*Task item:*
Restate the material below word for word, from its first line to its last.

*Data provided:*
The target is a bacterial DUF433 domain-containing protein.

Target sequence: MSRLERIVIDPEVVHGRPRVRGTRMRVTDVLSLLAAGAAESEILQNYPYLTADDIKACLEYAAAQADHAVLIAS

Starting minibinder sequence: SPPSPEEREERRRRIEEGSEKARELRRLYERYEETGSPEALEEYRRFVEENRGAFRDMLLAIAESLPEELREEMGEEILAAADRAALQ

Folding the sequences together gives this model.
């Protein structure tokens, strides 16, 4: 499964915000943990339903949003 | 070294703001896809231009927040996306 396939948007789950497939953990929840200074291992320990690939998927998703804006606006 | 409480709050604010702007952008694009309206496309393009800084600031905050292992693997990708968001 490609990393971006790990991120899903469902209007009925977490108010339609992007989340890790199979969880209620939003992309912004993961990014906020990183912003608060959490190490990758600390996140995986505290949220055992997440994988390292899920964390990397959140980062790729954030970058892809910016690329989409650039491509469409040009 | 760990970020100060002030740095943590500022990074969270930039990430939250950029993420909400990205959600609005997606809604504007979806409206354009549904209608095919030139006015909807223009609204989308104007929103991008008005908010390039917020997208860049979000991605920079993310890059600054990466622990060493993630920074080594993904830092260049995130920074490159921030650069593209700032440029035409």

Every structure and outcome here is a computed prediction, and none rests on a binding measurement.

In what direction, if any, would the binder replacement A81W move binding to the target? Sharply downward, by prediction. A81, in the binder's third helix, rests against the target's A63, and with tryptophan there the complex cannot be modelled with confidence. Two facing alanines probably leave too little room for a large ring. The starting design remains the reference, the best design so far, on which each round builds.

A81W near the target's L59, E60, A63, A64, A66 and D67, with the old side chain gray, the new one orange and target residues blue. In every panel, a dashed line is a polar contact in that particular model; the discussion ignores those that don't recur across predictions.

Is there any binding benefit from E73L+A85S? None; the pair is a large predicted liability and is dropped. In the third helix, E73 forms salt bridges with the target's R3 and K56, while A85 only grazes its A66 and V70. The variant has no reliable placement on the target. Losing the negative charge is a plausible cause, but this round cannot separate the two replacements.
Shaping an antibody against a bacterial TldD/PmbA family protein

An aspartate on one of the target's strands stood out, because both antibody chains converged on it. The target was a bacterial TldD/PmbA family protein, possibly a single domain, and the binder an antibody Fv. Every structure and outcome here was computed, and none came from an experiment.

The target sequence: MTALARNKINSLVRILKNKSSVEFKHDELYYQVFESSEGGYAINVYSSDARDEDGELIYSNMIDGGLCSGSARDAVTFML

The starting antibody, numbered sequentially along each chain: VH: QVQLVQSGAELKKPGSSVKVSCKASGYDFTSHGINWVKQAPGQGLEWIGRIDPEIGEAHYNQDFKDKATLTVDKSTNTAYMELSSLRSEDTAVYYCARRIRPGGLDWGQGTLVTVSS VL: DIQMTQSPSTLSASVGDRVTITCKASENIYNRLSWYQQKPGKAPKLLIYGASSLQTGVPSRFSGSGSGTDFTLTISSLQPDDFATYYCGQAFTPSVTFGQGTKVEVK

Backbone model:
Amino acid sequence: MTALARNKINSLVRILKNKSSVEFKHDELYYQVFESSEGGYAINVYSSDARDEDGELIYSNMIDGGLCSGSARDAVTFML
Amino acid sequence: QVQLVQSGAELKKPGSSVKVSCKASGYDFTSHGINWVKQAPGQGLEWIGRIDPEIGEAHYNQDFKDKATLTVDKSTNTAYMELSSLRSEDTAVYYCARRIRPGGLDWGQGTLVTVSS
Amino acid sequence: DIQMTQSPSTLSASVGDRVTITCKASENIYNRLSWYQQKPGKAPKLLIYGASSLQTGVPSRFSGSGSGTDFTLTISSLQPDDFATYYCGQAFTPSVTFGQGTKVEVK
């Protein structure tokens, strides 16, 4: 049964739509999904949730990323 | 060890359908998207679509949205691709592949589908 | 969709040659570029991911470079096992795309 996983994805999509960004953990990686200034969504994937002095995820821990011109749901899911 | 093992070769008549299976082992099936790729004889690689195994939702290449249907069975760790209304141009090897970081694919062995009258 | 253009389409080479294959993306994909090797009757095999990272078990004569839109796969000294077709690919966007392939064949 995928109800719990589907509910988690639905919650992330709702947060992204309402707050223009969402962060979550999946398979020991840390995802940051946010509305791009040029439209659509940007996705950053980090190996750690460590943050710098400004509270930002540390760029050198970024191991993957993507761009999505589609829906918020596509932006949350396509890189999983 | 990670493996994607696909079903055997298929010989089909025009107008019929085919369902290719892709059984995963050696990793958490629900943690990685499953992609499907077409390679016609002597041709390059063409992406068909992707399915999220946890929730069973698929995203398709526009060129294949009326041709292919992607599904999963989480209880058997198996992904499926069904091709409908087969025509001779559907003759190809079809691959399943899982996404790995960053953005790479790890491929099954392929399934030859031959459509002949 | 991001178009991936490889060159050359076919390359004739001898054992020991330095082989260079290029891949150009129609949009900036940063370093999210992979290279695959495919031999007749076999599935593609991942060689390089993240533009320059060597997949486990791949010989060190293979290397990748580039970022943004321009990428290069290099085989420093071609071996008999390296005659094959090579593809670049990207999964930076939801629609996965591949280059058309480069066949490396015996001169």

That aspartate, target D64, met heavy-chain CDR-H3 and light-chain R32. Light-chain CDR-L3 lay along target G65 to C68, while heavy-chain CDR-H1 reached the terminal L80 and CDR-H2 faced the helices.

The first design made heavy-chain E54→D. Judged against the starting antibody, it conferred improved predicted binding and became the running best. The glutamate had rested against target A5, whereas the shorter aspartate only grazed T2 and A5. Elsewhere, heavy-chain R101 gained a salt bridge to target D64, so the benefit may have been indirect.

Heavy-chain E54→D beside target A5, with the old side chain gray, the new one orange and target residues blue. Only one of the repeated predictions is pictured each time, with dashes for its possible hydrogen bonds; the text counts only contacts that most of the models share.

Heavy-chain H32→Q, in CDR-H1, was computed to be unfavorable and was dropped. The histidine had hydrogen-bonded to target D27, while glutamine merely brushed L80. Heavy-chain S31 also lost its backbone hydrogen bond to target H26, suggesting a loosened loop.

*Your response:*
The target is a bacterial DUF433 domain-containing protein.

Target sequence: MSRLERIVIDPEVVHGRPRVRGTRMRVTDVLSLLAAGAAESEILQNYPYLTADDIKACLEYAAAQADHAVLIAS

Starting minibinder sequence: SPPSPEEREERRRRIEEGSEKARELRRLYERYEETGSPEALEEYRRFVEENRGAFRDMLLAIAESLPEELREEMGEEILAAADRAALQ

Folding the sequences together gives this model.
């Protein structure tokens, strides 16, 4: 499964915000943990339903949003 | 070294703001896809231009927040996306 396939948007789950497939953990929840200074291992320990690939998927998703804006606006 | 409480709050604010702007952008694009309206496309393009800084600031905050292992693997990708968001 490609990393971006790990991120899903469902209007009925977490108010339609992007989340890790199979969880209620939003992309912004993961990014906020990183912003608060959490190490990758600390996140995986505290949220055992997440994988390292899920964390990397959140980062790729954030970058892809910016690329989409650039491509469409040009 | 760990970020100060002030740095943590500022990074969270930039990430939250950029993420909400990205959600609005997606809604504007979806409206354009549904209608095919030139006015909807223009609204989308104007929103991008008005908010390039917020997208860049979000991605920079993310890059600054990466622990060493993630920074080594993904830092260049995130920074490159921030650069593209700032440029035409």

Every structure and outcome here is a computed prediction, and none rests on a binding measurement.

In what direction, if any, would the binder replacement A81W move binding to the target? Sharply downward, by prediction. A81, in the binder's third helix, rests against the target's A63, and with tryptophan there the complex cannot be modelled with confidence. Two facing alanines probably leave too little room for a large ring. The starting design remains the reference, the best design so far, on which each round builds.

A81W near the target's L59, E60, A63, A64, A66 and D67, with the old side chain gray, the new one orange and target residues blue. In every panel, a dashed line is a polar contact in that particular model; the discussion ignores those that don't recur across predictions.

Is there any binding benefit from E73L+A85S? None; the pair is a large predicted liability and is dropped. In the third helix, E73 forms salt bridges with the target's R3 and K56, while A85 only grazes its A66 and V70. The variant has no reliable placement on the target. Losing the negative charge is a plausible cause, but this round cannot separate the two replacements.
Shaping an antibody against a bacterial TldD/PmbA family protein

An aspartate on one of the target's strands stood out, because both antibody chains converged on it. The target was a bacterial TldD/PmbA family protein, possibly a single domain, and the binder an antibody Fv. Every structure and outcome here was computed, and none came from an experiment.

The target sequence: MTALARNKINSLVRILKNKSSVEFKHDELYYQVFESSEGGYAINVYSSDARDEDGELIYSNMIDGGLCSGSARDAVTFML

The starting antibody, numbered sequentially along each chain: VH: QVQLVQSGAELKKPGSSVKVSCKASGYDFTSHGINWVKQAPGQGLEWIGRIDPEIGEAHYNQDFKDKATLTVDKSTNTAYMELSSLRSEDTAVYYCARRIRPGGLDWGQGTLVTVSS VL: DIQMTQSPSTLSASVGDRVTITCKASENIYNRLSWYQQKPGKAPKLLIYGASSLQTGVPSRFSGSGSGTDFTLTISSLQPDDFATYYCGQAFTPSVTFGQGTKVEVK

Backbone model:
Amino acid sequence: MTALARNKINSLVRILKNKSSVEFKHDELYYQVFESSEGGYAINVYSSDARDEDGELIYSNMIDGGLCSGSARDAVTFML
Amino acid sequence: QVQLVQSGAELKKPGSSVKVSCKASGYDFTSHGINWVKQAPGQGLEWIGRIDPEIGEAHYNQDFKDKATLTVDKSTNTAYMELSSLRSEDTAVYYCARRIRPGGLDWGQGTLVTVSS
Amino acid sequence: DIQMTQSPSTLSASVGDRVTITCKASENIYNRLSWYQQKPGKAPKLLIYGASSLQTGVPSRFSGSGSGTDFTLTISSLQPDDFATYYCGQAFTPSVTFGQGTKVEVK
């Protein structure tokens, strides 16, 4: 049964739509999904949730990323 | 060890359908998207679509949205691709592949589908 | 969709040659570029991911470079096992795309 996983994805999509960004953990990686200034969504994937002095995820821990011109749901899911 | 093992070769008549299976082992099936790729004889690689195994939702290449249907069975760790209304141009090897970081694919062995009258 | 253009389409080479294959993306994909090797009757095999990272078990004569839109796969000294077709690919966007392939064949 995928109800719990589907509910988690639905919650992330709702947060992204309402707050223009969402962060979550999946398979020991840390995802940051946010509305791009040029439209659509940007996705950053980090190996750690460590943050710098400004509270930002540390760029050198970024191991993957993507761009999505589609829906918020596509932006949350396509890189999983 | 990670493996994607696909079903055997298929010989089909025009107008019929085919369902290719892709059984995963050696990793958490629900943690990685499953992609499907077409390679016609002597041709390059063409992406068909992707399915999220946890929730069973698929995203398709526009060129294949009326041709292919992607599904999963989480209880058997198996992904499926069904091709409908087969025509001779559907003759190809079809691959399943899982996404790995960053953005790479790890491929099954392929399934030859031959459509002949 | 991001178009991936490889060159050359076919390359004739001898054992020991330095082989260079290029891949150009129609949009900036940063370093999210992979290279695959495919031999007749076999599935593609991942060689390089993240533009320059060597997949486990791949010989060190293979290397990748580039970022943004321009990428290069290099085989420093071609071996008999390296005659094959090579593809670049990207999964930076939801629609996965591949280059058309480069066949490396015996001169």

That aspartate, target D64, met heavy-chain CDR-H3 and light-chain R32. Light-chain CDR-L3 lay along target G65 to C68, while heavy-chain CDR-H1 reached the terminal L80 and CDR-H2 faced the helices.

The first design made heavy-chain E54→D. Judged against the starting antibody, it conferred improved predicted binding and became the running best. The glutamate had rested against target A5, whereas the shorter aspartate only grazed T2 and A5. Elsewhere, heavy-chain R101 gained a salt bridge to target D64, so the benefit may have been indirect.

Heavy-chain E54→D beside target A5, with the old side chain gray, the new one orange and target residues blue. Only one of the repeated predictions is pictured each time, with dashes for its possible hydrogen bonds; the text counts only contacts that most of the models share.

Heavy-chain H32→Q, in CDR-H1, was computed to be unfavorable and was dropped. The histidine had hydrogen-bonded to target D27, while glutamine merely brushed L80. Heavy-chain S31 also lost its backbone hydrogen bond to target H26, suggesting a loosened loop.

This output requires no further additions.